(Data records)
★ ★ ★ ★ ★ ★ ★

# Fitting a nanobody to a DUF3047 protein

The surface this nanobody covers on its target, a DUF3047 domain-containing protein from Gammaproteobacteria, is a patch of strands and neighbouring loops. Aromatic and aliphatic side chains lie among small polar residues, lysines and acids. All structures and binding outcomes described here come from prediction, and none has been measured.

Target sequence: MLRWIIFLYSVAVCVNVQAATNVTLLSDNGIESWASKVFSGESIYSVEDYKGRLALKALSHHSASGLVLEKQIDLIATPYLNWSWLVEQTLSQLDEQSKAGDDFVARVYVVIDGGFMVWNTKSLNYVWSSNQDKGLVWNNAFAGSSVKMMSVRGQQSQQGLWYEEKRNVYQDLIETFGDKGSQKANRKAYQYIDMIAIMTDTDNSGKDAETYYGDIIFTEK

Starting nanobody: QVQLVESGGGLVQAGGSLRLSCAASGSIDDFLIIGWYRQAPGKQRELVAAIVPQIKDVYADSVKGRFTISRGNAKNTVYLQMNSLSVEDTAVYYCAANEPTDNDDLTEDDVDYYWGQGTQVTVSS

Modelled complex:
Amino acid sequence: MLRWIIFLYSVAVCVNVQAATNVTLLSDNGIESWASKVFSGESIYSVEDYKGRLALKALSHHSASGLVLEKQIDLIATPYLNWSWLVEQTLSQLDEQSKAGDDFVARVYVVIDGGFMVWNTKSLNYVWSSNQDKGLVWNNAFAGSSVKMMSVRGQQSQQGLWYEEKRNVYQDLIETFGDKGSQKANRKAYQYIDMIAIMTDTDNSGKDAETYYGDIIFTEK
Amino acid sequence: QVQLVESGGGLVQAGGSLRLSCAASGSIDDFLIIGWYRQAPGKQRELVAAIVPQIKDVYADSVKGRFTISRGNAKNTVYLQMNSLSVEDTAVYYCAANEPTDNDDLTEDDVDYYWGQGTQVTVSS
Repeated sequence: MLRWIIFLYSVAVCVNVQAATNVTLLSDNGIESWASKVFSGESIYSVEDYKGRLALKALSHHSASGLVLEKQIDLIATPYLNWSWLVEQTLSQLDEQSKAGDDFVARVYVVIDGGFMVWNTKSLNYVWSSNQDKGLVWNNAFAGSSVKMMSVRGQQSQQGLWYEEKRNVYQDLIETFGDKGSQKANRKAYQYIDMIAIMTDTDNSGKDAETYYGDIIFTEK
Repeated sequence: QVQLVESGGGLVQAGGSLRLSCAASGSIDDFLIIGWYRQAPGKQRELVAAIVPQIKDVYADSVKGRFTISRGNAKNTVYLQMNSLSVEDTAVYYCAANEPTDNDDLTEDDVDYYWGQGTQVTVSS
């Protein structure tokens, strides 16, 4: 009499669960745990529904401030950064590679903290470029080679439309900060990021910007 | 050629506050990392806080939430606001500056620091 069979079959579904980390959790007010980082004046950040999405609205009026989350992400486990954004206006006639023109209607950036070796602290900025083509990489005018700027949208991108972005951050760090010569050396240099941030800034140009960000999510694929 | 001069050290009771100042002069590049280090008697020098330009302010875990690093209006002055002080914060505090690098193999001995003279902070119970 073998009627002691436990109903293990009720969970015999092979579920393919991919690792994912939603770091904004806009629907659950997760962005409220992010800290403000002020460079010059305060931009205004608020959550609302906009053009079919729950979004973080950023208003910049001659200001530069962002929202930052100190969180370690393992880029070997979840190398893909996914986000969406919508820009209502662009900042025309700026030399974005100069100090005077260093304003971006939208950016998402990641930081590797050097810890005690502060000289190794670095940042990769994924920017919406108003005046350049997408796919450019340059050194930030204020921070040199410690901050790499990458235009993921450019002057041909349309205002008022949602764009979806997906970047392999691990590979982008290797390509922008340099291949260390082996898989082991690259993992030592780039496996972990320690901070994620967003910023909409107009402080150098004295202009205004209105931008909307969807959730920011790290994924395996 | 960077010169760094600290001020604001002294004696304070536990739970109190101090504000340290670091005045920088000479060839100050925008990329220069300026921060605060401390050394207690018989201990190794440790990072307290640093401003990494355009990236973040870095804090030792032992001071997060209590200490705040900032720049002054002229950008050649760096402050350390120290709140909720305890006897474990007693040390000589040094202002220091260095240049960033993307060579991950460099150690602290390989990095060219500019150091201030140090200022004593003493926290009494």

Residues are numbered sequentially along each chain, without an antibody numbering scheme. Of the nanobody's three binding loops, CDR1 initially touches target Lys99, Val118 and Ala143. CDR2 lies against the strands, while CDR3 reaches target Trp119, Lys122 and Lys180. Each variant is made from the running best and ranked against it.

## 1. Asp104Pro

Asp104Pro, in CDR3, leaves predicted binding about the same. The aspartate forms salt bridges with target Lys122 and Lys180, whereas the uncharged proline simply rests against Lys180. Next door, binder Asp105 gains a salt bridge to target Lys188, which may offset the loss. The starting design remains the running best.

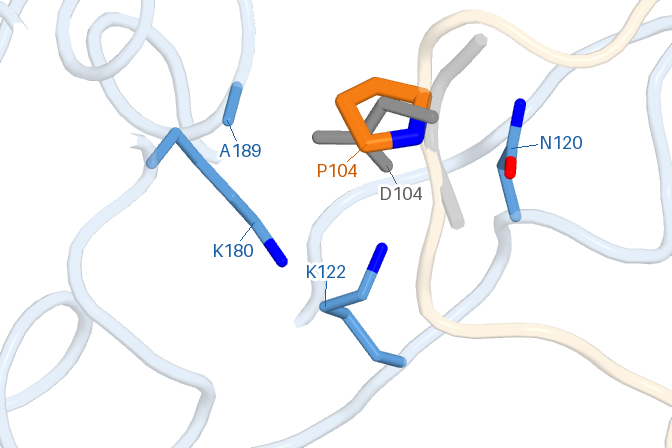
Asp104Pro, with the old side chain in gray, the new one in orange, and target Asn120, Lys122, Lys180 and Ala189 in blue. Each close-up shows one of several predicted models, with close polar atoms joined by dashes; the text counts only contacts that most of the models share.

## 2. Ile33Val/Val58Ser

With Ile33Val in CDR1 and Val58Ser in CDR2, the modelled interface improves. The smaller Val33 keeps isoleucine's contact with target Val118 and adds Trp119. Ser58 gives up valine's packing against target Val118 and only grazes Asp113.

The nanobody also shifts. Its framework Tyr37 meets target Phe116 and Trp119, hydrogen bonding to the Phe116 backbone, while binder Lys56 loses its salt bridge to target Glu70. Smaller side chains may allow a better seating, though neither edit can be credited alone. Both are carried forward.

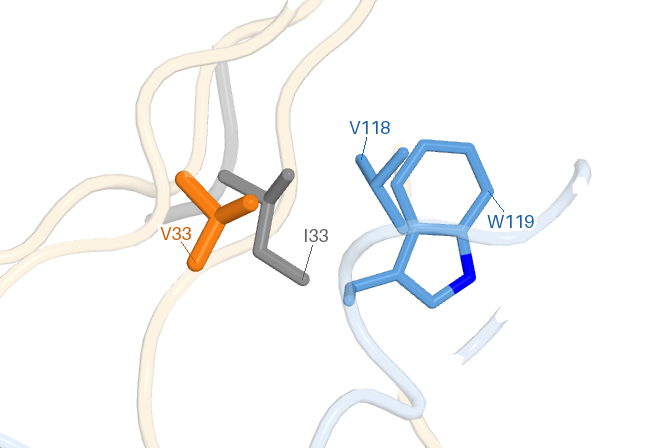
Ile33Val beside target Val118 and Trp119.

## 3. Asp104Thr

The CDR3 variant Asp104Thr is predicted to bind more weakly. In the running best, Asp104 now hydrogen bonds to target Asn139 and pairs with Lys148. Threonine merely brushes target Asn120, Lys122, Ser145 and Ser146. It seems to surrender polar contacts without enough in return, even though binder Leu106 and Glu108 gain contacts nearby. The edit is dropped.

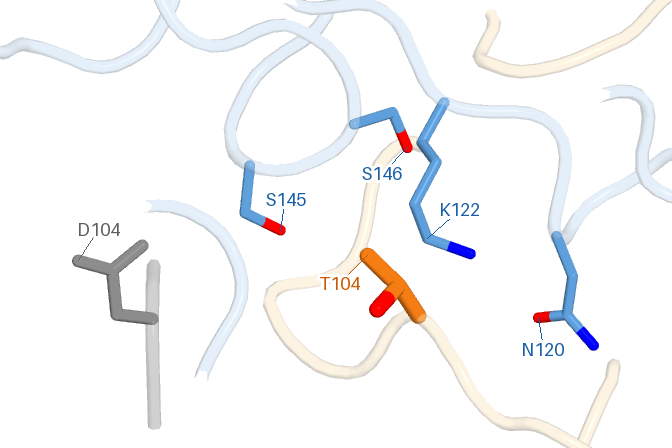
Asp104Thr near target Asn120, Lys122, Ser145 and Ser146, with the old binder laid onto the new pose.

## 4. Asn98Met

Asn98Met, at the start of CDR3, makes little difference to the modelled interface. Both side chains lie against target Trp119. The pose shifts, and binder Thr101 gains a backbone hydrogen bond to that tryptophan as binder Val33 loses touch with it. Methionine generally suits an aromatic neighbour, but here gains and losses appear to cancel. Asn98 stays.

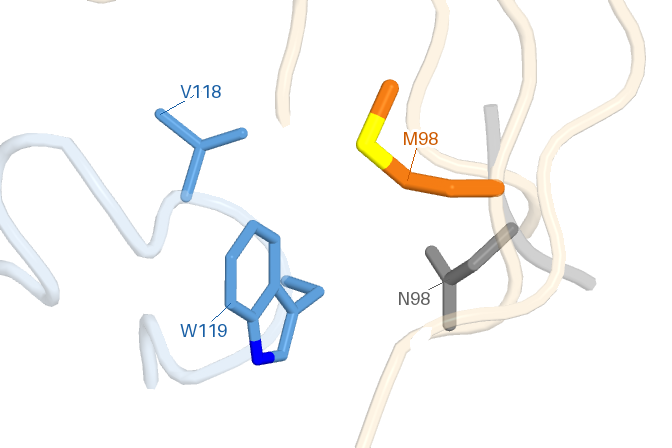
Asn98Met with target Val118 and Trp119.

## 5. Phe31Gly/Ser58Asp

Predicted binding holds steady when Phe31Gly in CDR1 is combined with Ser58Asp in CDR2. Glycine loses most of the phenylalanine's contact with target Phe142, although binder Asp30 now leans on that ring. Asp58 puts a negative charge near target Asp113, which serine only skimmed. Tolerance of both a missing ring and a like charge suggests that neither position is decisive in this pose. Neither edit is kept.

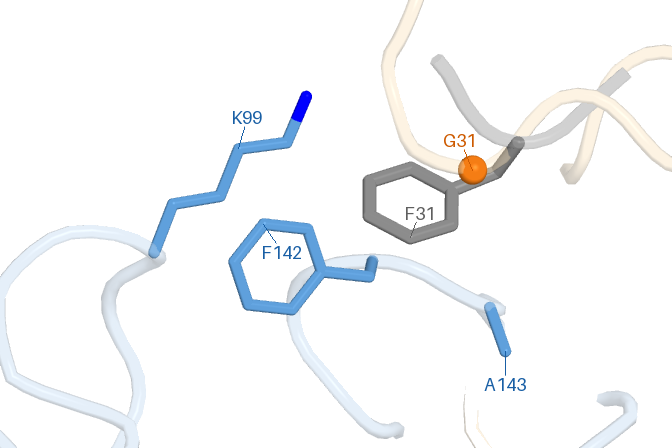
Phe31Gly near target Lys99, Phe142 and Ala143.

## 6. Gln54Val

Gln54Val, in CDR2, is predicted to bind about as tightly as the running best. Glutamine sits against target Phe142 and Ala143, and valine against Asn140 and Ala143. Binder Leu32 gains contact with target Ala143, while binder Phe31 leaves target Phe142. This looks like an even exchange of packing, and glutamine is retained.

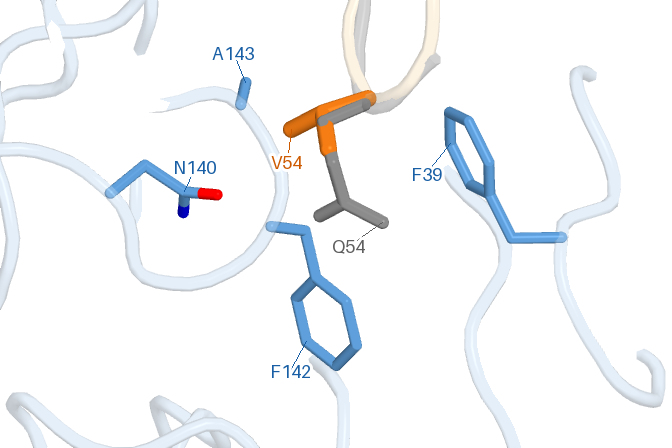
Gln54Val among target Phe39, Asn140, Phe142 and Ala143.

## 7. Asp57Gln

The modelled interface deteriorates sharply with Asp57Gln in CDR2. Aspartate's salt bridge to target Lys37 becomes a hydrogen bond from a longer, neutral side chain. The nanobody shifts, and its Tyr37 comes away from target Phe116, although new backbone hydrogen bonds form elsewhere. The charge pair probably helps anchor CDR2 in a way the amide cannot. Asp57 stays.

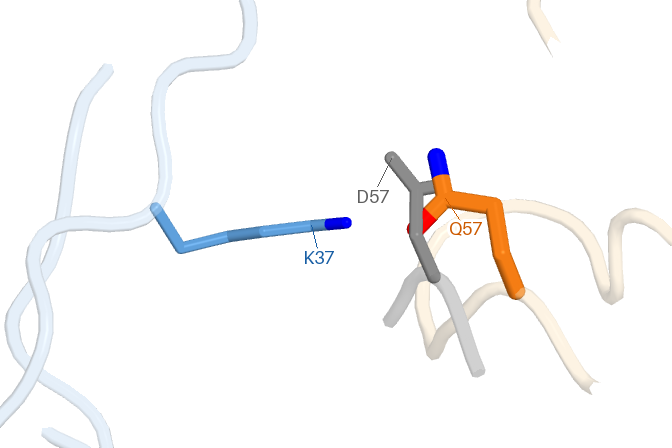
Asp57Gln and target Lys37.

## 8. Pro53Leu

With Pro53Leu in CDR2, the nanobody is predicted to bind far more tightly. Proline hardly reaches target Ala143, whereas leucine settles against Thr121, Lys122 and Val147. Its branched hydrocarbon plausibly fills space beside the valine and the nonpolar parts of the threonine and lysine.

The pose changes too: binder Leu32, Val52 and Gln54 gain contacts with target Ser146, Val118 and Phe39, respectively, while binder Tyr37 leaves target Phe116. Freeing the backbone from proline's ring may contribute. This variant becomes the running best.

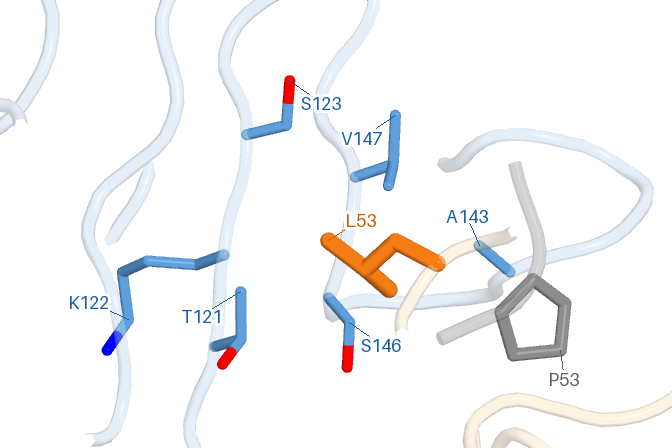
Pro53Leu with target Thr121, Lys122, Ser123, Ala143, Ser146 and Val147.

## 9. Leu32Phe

★ ★ ★ ★ ★ ★ ★

WORK ITEM:
Your task is to copy only the lines above starting at the one containing "With Ile33Val in" and ending at the one containing "## 6. Gln54Val". Copy them exactly, both ends included, and omit the pictures.

OUTPUT FOR THIS EXERCISE:
With Ile33Val in CDR1 and Val58Ser in CDR2, the modelled interface improves. The smaller Val33 keeps isoleucine's contact with target Val118 and adds Trp119. Ser58 gives up valine's packing against target Val118 and only grazes Asp113.

The nanobody also shifts. Its framework Tyr37 meets target Phe116 and Trp119, hydrogen bonding to the Phe116 backbone, while binder Lys56 loses its salt bridge to target Glu70. Smaller side chains may allow a better seating, though neither edit can be credited alone. Both are carried forward.

Ile33Val beside target Val118 and Trp119.

## 3. Asp104Thr

The CDR3 variant Asp104Thr is predicted to bind more weakly. In the running best, Asp104 now hydrogen bonds to target Asn139 and pairs with Lys148. Threonine merely brushes target Asn120, Lys122, Ser145 and Ser146. It seems to surrender polar contacts without enough in return, even though binder Leu106 and Glu108 gain contacts nearby. The edit is dropped.

Asp104Thr near target Asn120, Lys122, Ser145 and Ser146, with the old binder laid onto the new pose.

## 4. Asn98Met

Asn98Met, at the start of CDR3, makes little difference to the modelled interface. Both side chains lie against target Trp119. The pose shifts, and binder Thr101 gains a backbone hydrogen bond to that tryptophan as binder Val33 loses touch with it. Methionine generally suits an aromatic neighbour, but here gains and losses appear to cancel. Asn98 stays.

Asn98Met with target Val118 and Trp119.

## 5. Phe31Gly/Ser58Asp

Predicted binding holds steady when Phe31Gly in CDR1 is combined with Ser58Asp in CDR2. Glycine loses most of the phenylalanine's contact with target Phe142, although binder Asp30 now leans on that ring. Asp58 puts a negative charge near target Asp113, which serine only skimmed. Tolerance of both a missing ring and a like charge suggests that neither position is decisive in this pose. Neither edit is kept.

Phe31Gly near target Lys99, Phe142 and Ala143.

## 6. Gln54Val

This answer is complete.